As I felt the Solstice gateway open these last two days, I’ve been all over the map emotionally and energetically: from clear, bright, and expansive to bowled over–seemingly out of nowhere–by the release of cellular memories of (perceived) abandonment, betrayal, and separation. Yesterday I searched for the words to describe all I feel is happening in the collective with this passage, but the words didn’t come. Last night, as I watched the sunset at the ocean with a friend, fierce winds roared off the Pacific. Sand blew in our eyes and mouths but, with our eyes watering, we laughed. We were exhilarated! We could feel the new energies blowing in and they are s t r o n g. All evening, as we ate dinner, drank wine, and marveled at our lives, I heard the words emanating from my heart, “You were made for this. You were made for this.”
This morning, as I woke, the words came. Some are new and some are old and some aren’t even mine. But here, at this magnificent gateway, they blend together:
A cacophany of Mourning Doves just landed on the upstairs deck of the house.

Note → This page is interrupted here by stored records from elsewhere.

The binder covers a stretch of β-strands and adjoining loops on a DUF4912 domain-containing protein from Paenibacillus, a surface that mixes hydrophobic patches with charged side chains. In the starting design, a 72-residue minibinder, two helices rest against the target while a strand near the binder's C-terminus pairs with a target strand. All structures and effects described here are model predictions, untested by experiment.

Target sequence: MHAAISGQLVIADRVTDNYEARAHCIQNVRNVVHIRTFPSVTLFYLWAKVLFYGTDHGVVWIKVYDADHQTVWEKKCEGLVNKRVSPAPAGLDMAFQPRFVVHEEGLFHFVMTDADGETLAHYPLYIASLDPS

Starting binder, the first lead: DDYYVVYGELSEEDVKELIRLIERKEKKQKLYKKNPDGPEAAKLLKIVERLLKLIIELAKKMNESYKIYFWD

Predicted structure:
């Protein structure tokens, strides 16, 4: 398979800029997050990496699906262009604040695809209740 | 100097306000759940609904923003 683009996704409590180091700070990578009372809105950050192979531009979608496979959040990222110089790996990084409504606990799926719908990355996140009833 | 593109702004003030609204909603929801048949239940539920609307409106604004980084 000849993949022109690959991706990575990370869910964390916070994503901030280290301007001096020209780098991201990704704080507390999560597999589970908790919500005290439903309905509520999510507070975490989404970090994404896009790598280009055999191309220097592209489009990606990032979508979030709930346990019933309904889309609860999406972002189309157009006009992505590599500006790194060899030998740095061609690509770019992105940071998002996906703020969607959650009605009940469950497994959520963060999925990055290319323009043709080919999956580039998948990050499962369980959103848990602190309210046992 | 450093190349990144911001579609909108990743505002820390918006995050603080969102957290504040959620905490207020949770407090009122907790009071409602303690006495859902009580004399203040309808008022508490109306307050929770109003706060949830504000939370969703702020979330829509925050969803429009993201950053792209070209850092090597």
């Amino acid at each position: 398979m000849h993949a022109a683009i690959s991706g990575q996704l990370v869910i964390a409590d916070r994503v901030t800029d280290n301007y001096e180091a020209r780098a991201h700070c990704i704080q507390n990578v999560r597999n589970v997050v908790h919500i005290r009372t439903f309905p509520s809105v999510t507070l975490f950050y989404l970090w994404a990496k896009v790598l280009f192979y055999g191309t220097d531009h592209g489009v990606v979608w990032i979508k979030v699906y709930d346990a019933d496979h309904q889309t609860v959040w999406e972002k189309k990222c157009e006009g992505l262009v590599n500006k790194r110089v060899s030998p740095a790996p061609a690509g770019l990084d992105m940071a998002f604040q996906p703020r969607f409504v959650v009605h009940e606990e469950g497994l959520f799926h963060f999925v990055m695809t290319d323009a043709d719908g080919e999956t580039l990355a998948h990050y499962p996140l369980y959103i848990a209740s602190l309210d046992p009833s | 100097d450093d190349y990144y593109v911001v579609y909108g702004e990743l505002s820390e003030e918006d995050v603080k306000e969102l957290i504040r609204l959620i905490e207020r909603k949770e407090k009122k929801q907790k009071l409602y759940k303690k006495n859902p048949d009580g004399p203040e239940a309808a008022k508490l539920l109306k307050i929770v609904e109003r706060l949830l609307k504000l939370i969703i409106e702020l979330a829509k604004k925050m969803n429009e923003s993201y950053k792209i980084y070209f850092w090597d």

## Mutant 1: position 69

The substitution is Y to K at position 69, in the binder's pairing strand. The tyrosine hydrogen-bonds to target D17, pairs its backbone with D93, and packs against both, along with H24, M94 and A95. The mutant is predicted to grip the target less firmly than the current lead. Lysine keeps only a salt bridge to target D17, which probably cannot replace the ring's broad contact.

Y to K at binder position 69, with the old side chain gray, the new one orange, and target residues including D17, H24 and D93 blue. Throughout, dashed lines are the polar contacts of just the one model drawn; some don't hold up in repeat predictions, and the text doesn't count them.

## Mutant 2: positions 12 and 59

The flap of their wings was so loud I thought a helicopter was hovering. I opened the door and they darted about in a haze of confusion–not sure whether to stay or go. Grief and love, release and gratitude, in a haze of gray wings, arriving and departing simultaneously.

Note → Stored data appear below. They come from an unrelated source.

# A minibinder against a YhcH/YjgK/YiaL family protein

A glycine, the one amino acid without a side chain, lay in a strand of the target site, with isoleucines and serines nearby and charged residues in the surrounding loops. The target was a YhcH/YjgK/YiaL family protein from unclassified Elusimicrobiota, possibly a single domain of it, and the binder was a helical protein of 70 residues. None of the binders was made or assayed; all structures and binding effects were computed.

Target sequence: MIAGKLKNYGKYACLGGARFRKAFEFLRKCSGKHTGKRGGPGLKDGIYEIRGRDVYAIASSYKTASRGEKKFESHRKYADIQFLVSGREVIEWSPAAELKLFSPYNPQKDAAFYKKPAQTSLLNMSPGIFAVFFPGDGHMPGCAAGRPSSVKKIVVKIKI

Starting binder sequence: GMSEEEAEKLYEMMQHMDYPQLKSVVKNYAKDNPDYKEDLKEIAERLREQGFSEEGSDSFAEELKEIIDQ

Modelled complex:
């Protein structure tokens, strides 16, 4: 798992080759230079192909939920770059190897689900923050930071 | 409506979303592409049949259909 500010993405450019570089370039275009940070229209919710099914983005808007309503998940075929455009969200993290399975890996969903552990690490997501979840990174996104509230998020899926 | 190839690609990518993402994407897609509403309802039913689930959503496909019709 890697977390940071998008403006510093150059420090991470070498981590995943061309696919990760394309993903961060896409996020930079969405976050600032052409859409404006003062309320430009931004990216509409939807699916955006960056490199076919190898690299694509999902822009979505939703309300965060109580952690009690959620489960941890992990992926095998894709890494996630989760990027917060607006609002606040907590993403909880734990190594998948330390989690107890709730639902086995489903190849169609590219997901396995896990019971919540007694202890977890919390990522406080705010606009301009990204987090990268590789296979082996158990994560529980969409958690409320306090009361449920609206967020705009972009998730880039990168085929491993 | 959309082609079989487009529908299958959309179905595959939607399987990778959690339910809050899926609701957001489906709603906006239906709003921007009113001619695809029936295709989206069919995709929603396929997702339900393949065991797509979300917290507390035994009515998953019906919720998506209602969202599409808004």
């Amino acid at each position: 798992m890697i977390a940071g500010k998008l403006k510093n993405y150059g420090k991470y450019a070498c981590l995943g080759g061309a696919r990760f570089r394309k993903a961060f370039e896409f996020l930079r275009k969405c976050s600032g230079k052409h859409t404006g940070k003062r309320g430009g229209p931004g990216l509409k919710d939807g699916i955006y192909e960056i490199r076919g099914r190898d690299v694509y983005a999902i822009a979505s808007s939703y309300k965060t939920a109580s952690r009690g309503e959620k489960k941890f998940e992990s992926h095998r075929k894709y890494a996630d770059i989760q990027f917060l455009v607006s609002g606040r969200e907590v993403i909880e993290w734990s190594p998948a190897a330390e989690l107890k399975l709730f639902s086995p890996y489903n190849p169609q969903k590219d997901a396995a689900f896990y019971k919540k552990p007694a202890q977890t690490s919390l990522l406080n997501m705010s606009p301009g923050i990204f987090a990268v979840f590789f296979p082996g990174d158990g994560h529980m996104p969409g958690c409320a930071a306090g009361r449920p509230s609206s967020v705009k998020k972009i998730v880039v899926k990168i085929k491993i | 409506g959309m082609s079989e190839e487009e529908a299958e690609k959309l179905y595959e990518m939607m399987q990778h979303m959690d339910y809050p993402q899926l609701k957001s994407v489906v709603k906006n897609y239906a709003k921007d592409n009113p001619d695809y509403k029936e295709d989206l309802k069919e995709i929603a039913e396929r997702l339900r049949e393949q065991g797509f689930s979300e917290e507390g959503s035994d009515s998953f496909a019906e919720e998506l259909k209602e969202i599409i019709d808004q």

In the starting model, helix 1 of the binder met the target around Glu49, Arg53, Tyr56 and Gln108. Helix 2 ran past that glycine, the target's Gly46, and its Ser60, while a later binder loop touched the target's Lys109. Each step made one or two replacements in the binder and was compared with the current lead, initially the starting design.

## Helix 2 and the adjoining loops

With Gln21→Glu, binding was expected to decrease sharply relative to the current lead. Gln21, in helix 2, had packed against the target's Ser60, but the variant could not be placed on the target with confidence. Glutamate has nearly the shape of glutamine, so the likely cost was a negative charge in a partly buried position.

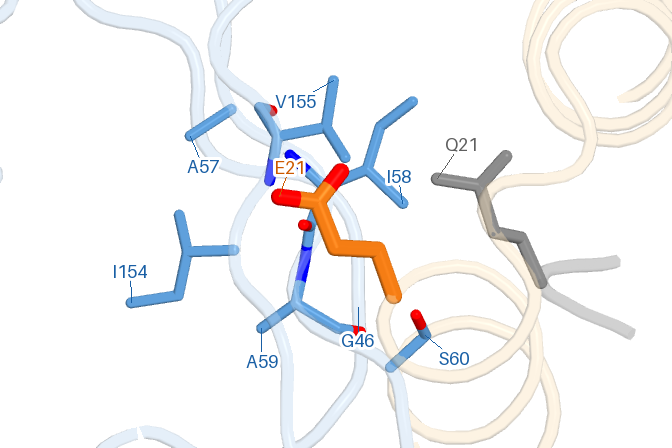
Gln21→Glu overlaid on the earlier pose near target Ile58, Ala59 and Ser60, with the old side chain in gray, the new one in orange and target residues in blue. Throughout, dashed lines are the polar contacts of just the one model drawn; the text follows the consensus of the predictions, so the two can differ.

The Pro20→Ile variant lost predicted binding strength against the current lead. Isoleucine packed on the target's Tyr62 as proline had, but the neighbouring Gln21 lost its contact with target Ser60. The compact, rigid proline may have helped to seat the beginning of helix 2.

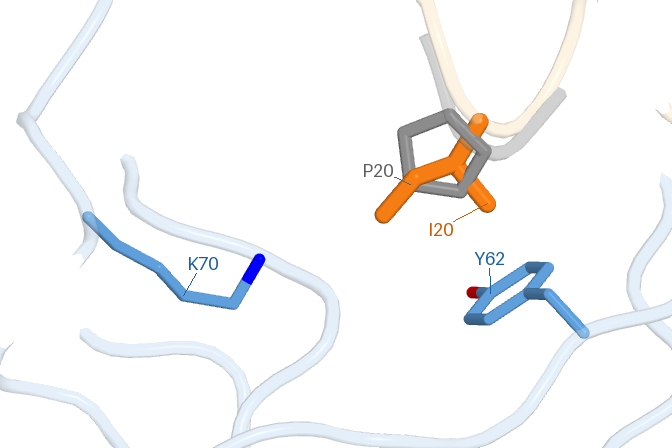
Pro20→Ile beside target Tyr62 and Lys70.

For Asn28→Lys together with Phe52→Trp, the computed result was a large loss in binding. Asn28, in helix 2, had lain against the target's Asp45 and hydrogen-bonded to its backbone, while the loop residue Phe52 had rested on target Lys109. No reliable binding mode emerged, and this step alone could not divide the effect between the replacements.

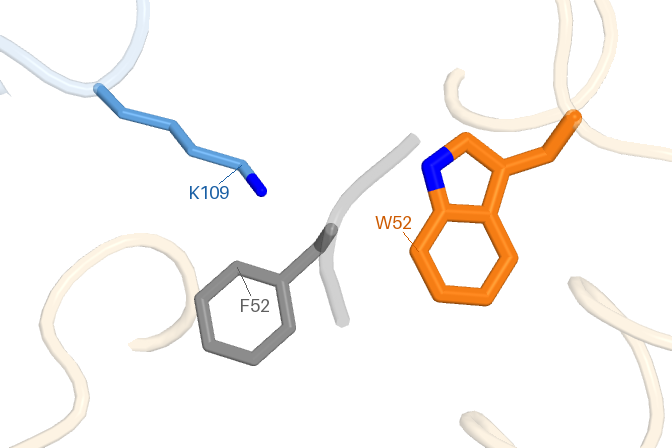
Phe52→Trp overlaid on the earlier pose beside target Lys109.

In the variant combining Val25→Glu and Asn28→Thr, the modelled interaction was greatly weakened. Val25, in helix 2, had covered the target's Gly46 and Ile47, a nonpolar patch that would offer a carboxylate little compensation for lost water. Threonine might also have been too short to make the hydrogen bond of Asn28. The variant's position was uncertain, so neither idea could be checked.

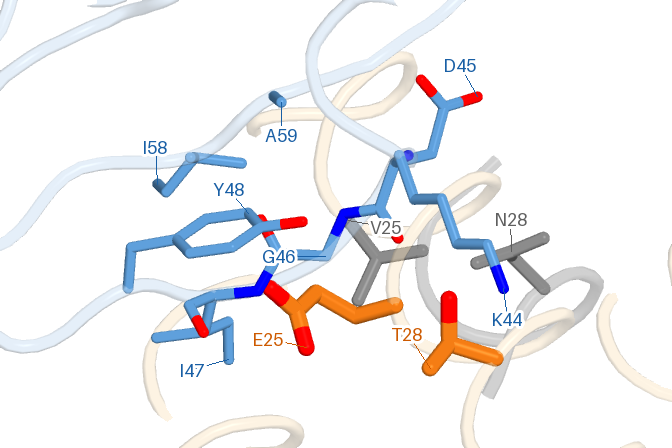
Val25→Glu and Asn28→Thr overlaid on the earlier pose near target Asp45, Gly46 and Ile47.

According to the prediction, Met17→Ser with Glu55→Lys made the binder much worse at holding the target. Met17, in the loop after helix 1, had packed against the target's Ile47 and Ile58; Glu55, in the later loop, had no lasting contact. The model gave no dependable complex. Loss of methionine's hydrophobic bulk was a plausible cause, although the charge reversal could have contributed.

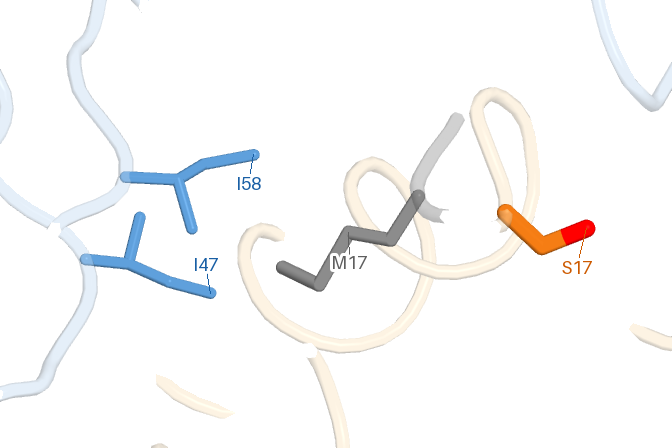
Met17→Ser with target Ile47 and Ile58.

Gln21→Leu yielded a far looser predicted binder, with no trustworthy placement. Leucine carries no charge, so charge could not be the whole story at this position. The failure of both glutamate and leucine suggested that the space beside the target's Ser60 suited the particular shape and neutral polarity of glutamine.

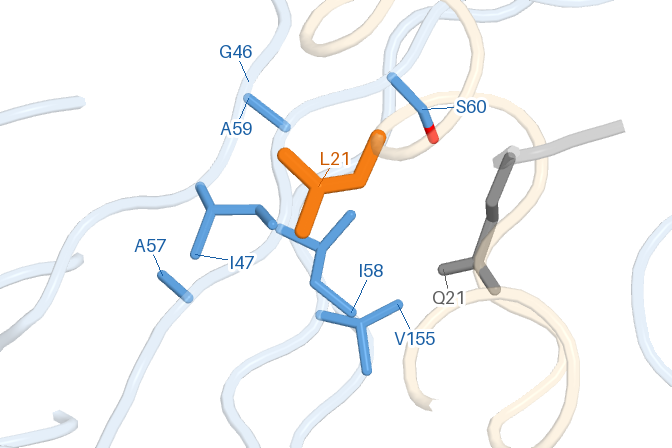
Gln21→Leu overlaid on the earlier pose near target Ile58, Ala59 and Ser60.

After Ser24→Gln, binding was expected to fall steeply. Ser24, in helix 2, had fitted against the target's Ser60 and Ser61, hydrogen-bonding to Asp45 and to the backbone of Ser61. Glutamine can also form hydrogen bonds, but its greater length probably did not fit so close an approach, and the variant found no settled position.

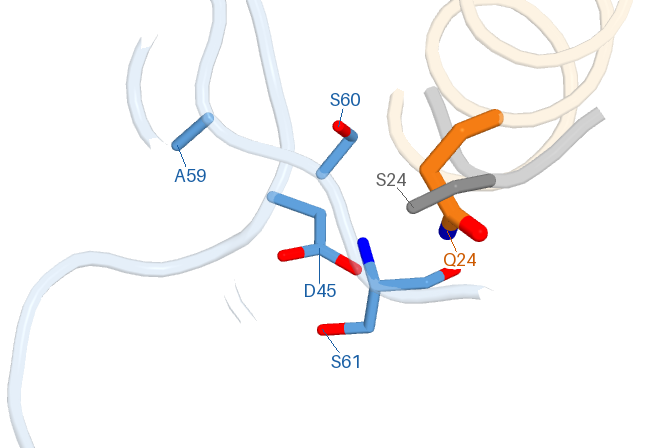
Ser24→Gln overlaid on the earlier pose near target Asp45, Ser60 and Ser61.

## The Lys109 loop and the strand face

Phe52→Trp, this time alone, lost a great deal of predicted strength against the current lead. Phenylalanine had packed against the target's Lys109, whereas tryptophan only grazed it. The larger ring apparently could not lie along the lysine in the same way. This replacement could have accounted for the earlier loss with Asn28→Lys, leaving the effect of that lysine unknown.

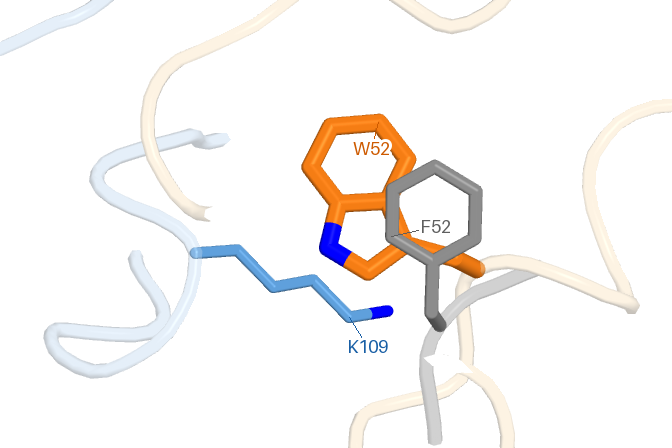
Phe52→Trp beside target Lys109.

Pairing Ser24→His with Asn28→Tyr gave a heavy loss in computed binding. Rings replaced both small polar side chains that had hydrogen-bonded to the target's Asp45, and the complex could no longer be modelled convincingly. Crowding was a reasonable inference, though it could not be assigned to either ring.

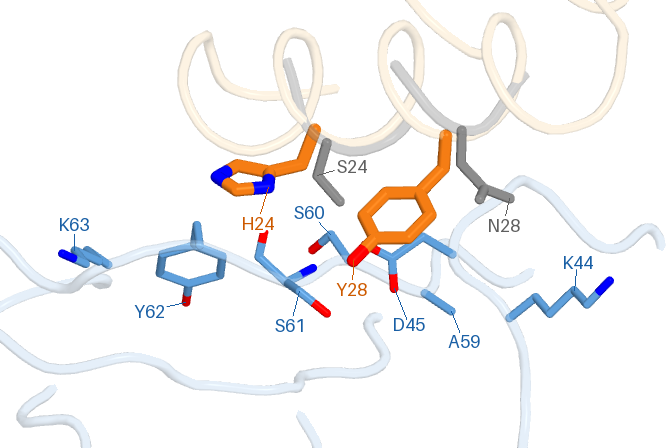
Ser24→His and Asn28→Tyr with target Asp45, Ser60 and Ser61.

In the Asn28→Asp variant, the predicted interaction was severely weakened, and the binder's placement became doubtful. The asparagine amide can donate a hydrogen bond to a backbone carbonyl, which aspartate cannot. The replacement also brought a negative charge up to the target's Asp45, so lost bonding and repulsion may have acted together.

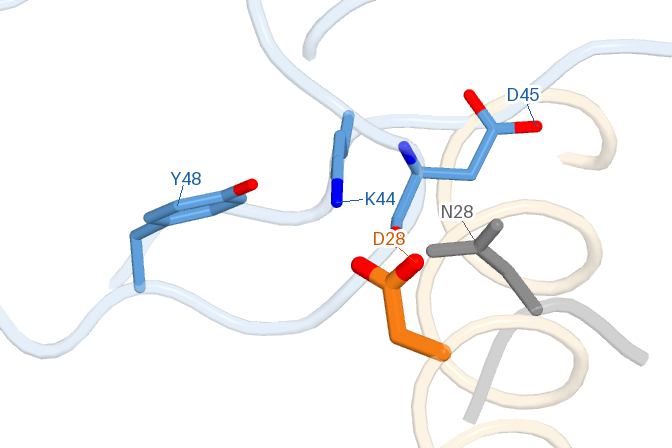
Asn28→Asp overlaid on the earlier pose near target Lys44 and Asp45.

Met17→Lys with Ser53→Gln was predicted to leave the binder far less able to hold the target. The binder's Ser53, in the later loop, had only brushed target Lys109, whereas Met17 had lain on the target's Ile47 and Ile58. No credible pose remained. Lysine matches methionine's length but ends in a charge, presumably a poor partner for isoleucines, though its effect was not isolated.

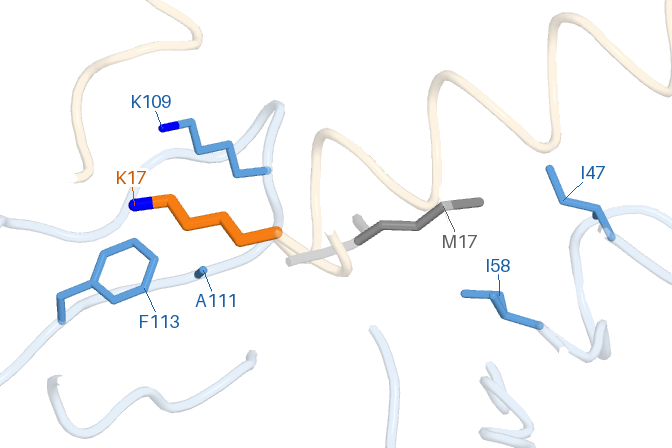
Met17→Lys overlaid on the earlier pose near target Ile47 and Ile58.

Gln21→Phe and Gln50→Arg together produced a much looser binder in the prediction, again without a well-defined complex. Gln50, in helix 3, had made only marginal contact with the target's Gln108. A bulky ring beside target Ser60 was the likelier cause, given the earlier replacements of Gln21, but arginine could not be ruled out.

~from my journal, December 2013
The whole of my life summed up in these words
I used to be raw
Then I was cooked
I stand with you at this gateway, f i e r c e like that wind and almost equally invisible, save for its effect on the world. Each of us, through the process of elimination:
h o l l o w e d and w h o l e
all at once. Holograms of light, shining in the darkest of days.
We were made for this. We were made for this.